▸ **Activity**
Search the records below for the word "DIQMTQSPSSLSASVGDRVTITCRASQDIDEYLAWYQQKPGKAPKLLIYSTDNLESGVPSRFSGSRSGTDFTLTISSLQPEDFATYYCQQRYNDPRTFGQGTKVEIK" and show every line where it occurs.

▸ **Record set**
((
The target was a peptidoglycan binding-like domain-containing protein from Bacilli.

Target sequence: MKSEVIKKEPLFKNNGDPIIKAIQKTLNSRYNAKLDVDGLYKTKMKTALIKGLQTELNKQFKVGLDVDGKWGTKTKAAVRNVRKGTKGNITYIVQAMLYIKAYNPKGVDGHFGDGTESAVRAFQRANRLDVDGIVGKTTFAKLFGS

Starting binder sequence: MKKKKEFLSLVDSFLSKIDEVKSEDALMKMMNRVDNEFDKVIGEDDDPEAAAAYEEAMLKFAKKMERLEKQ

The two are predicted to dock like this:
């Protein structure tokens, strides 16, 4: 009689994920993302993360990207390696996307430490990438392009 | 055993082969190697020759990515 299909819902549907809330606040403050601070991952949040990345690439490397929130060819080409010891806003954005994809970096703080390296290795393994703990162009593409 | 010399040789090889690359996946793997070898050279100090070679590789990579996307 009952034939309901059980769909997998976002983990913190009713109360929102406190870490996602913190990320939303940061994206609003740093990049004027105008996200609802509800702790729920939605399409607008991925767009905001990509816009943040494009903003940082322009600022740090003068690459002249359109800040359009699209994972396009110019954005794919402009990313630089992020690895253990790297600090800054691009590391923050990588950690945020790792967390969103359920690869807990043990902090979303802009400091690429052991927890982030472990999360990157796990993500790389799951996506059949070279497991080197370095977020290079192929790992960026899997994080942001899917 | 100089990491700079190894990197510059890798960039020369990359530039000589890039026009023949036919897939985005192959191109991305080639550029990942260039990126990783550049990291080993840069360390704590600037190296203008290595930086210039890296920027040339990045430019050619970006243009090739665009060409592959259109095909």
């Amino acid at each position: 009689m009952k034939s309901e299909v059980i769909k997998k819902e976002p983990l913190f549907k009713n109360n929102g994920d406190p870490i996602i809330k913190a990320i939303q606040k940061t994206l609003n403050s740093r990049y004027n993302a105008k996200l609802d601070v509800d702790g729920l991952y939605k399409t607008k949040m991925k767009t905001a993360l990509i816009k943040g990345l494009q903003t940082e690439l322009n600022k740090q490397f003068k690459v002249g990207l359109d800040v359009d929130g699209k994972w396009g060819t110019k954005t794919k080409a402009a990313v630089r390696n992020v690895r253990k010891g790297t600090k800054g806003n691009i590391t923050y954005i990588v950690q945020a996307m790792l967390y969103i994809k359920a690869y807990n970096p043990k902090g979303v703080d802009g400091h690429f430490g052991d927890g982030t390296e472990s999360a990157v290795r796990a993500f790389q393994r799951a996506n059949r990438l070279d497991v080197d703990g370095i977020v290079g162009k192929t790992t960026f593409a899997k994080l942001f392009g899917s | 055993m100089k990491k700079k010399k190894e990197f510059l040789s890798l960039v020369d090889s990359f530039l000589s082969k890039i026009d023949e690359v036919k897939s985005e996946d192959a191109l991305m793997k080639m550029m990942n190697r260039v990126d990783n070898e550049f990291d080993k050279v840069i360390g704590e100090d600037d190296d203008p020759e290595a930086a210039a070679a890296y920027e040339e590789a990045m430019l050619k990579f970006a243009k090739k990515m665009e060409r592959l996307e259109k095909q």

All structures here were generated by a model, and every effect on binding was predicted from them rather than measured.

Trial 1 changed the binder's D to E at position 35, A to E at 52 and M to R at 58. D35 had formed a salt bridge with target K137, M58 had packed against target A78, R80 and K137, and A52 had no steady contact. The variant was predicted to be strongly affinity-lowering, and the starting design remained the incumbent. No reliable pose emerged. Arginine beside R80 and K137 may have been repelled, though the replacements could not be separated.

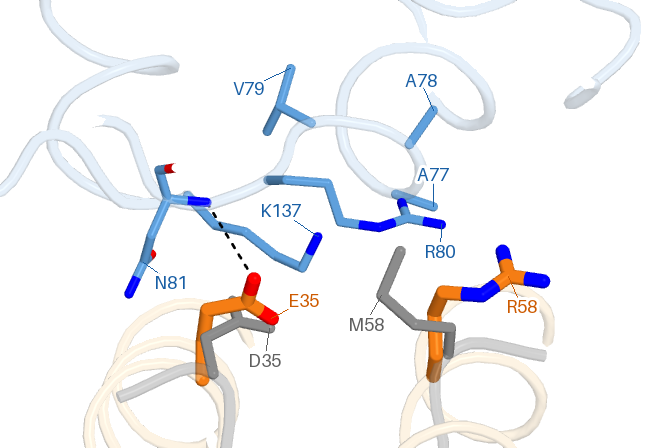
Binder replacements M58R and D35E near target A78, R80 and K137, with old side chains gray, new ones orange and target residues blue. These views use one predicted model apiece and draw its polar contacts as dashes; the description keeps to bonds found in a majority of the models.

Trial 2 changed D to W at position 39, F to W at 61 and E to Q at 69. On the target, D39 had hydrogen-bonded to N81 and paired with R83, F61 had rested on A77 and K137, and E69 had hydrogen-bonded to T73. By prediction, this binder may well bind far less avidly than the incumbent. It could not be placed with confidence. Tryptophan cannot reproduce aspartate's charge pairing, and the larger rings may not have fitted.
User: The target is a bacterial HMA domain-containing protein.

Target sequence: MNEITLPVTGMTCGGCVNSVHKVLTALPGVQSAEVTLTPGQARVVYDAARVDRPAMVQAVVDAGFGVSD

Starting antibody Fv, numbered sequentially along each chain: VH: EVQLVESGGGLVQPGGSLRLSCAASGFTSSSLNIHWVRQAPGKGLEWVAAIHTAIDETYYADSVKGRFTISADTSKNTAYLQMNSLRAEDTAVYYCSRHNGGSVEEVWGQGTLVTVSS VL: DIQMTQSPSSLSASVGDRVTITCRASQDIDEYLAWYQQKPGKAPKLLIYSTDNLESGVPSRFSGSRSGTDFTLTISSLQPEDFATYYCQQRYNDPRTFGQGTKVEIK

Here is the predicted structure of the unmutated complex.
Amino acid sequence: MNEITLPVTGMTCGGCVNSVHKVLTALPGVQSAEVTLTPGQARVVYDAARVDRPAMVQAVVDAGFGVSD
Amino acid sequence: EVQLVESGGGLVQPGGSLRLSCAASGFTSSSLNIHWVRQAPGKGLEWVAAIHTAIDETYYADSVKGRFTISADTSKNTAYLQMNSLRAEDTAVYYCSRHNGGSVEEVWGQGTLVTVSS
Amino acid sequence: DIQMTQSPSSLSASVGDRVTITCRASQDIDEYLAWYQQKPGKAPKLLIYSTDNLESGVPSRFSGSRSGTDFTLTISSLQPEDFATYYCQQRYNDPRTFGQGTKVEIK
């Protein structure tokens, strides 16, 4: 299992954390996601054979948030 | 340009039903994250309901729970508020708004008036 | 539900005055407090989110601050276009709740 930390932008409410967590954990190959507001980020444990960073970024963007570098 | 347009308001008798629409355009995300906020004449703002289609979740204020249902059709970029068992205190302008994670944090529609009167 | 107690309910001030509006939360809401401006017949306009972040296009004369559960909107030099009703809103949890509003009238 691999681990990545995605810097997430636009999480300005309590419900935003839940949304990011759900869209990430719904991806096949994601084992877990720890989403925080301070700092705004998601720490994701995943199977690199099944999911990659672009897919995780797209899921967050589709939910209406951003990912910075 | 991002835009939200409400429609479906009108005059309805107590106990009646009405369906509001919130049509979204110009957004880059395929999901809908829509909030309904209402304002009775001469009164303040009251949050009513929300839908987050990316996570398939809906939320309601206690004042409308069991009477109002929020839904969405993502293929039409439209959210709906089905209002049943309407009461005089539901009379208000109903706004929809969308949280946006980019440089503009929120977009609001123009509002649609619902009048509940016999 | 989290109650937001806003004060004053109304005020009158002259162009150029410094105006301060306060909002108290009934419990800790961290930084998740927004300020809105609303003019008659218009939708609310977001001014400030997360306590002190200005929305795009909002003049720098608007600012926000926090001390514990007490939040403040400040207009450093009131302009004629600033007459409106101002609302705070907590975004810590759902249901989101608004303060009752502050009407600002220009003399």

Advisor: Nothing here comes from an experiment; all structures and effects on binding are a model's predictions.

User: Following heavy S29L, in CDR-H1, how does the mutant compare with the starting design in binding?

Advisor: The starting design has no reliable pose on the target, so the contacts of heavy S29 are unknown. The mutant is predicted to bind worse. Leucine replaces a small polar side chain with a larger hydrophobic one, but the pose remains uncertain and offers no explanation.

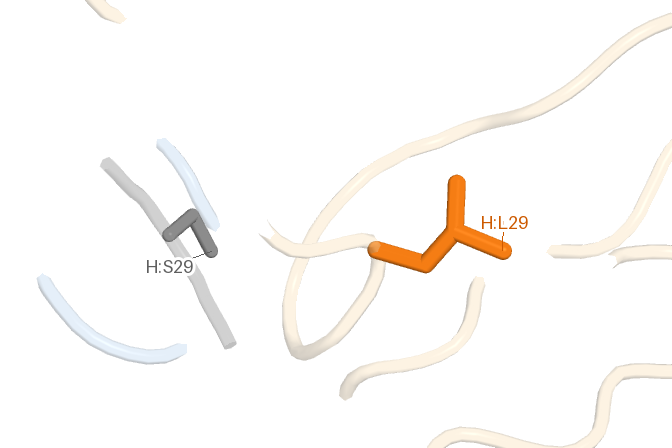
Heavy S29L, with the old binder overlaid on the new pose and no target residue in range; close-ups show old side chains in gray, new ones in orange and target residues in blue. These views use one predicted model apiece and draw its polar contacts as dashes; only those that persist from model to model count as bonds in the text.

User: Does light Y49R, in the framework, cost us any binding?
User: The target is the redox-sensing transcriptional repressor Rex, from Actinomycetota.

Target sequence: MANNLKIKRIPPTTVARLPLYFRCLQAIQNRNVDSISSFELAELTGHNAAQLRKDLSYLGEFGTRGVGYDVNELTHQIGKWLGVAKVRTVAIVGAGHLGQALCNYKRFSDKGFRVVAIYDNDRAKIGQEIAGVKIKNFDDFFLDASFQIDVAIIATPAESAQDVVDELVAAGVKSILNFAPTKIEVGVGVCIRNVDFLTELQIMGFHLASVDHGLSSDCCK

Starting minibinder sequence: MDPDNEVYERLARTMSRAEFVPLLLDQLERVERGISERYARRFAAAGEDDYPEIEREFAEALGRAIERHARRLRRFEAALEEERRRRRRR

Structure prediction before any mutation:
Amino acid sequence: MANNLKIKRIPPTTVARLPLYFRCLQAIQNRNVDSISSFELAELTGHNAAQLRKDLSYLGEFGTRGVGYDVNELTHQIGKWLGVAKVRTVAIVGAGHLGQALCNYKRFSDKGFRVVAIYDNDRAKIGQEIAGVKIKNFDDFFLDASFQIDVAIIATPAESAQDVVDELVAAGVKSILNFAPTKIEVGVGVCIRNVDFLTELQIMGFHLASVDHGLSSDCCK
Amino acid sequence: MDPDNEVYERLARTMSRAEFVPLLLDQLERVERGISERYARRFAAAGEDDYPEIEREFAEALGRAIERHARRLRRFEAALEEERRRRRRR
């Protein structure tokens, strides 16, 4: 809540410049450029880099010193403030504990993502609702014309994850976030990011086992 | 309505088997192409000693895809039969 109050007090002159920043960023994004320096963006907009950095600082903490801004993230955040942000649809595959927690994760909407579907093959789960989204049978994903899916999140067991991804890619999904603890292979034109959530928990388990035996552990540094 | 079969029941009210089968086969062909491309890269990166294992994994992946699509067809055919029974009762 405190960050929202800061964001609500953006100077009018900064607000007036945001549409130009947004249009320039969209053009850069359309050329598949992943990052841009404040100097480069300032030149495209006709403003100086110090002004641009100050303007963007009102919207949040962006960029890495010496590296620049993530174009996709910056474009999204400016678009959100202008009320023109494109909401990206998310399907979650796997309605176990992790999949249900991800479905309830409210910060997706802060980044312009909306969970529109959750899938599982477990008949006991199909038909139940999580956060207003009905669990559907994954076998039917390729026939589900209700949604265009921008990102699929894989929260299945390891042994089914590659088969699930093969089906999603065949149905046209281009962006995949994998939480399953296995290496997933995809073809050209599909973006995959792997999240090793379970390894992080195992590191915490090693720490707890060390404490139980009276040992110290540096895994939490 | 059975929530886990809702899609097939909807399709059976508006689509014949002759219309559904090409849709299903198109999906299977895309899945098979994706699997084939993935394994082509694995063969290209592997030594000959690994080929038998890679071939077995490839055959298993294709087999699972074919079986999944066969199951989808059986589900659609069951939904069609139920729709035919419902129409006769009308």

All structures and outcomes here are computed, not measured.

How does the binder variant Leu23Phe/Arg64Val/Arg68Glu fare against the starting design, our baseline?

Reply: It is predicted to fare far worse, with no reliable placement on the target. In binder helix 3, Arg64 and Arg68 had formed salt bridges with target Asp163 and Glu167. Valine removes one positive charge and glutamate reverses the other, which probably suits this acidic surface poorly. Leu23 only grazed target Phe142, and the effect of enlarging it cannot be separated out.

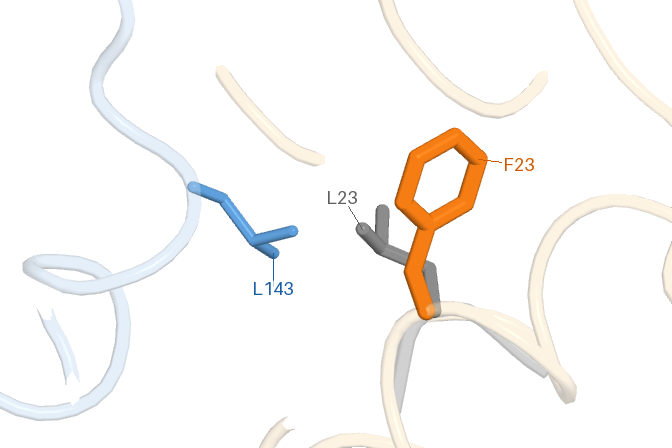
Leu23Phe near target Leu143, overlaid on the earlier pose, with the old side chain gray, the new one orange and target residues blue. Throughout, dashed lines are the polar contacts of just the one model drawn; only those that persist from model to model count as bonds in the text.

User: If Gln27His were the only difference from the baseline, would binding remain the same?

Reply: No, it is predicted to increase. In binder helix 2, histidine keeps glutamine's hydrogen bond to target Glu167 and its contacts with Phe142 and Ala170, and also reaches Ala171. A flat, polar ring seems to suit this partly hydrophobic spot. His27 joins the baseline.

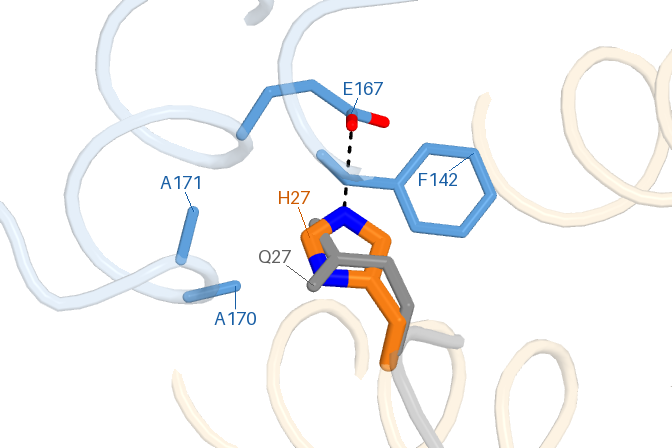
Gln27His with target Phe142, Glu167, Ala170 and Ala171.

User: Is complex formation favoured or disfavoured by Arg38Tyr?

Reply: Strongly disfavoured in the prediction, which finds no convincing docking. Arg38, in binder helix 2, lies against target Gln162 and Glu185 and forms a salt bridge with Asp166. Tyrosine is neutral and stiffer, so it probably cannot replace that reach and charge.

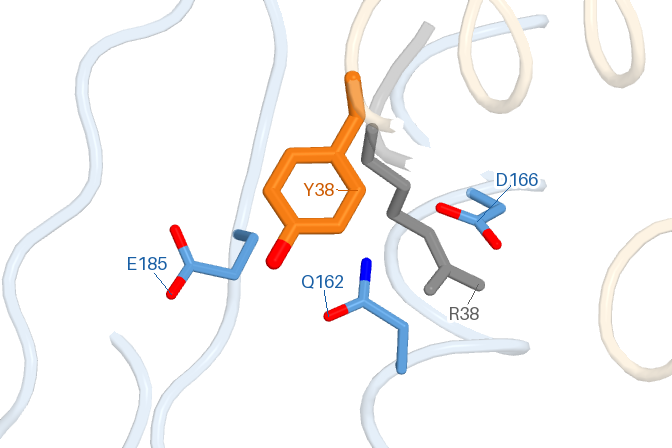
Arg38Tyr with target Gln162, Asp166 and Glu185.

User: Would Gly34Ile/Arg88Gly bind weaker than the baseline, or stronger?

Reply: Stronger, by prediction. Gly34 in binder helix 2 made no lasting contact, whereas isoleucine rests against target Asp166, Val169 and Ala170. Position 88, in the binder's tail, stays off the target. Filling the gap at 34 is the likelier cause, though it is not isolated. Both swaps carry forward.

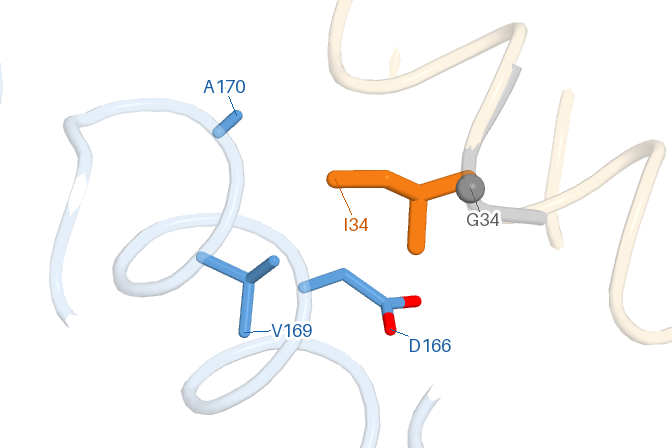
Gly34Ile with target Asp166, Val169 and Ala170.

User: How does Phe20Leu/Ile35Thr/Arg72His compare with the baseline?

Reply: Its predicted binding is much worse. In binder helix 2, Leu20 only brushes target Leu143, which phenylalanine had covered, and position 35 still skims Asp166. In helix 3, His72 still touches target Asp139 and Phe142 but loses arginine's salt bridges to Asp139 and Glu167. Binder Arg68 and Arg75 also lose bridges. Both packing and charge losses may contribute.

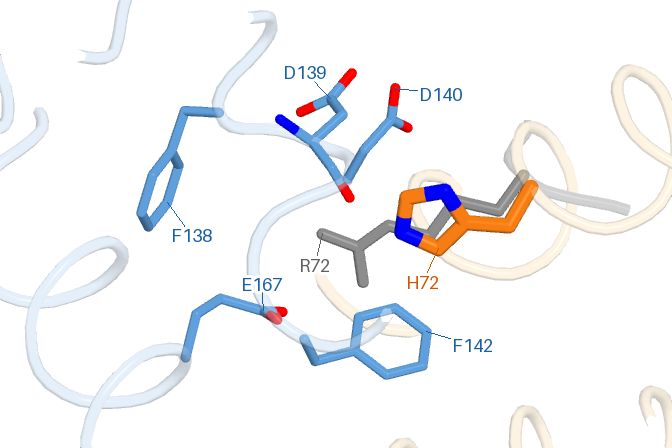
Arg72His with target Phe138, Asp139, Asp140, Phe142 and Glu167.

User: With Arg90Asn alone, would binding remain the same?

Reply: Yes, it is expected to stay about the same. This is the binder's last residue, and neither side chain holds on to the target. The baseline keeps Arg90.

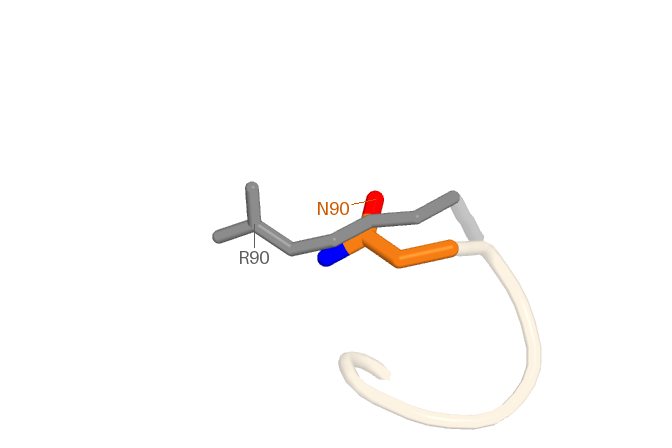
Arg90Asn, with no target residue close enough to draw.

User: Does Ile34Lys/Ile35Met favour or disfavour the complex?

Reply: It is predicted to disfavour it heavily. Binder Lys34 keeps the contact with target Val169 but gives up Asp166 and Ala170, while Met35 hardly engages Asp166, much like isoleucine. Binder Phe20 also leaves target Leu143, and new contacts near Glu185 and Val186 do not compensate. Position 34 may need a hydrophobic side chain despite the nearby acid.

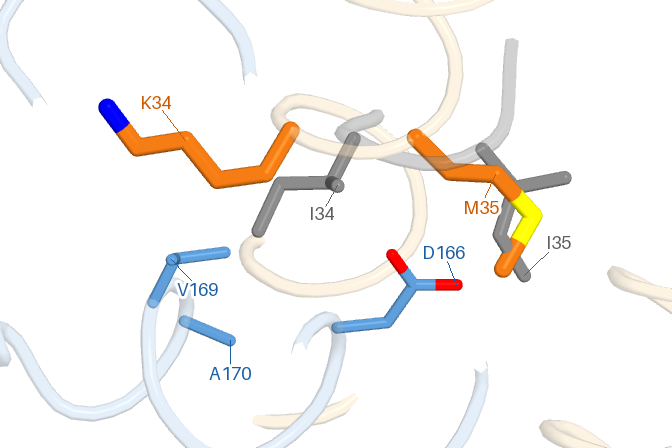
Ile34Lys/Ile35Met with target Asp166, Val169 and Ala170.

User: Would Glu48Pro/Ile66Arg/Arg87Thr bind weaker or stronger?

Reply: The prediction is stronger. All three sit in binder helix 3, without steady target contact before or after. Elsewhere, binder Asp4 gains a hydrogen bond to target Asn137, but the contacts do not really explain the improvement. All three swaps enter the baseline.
))
▸ **Answer area**
Starting antibody Fv, numbered sequentially along each chain: VH: EVQLVESGGGLVQPGGSLRLSCAASGFTSSSLNIHWVRQAPGKGLEWVAAIHTAIDETYYADSVKGRFTISADTSKNTAYLQMNSLRAEDTAVYYCSRHNGGSVEEVWGQGTLVTVSS VL: DIQMTQSPSSLSASVGDRVTITCRASQDIDEYLAWYQQKPGKAPKLLIYSTDNLESGVPSRFSGSRSGTDFTLTISSLQPEDFATYYCQQRYNDPRTFGQGTKVEIK
Amino acid sequence: DIQMTQSPSSLSASVGDRVTITCRASQDIDEYLAWYQQKPGKAPKLLIYSTDNLESGVPSRFSGSRSGTDFTLTISSLQPEDFATYYCQQRYNDPRTFGQGTKVEIK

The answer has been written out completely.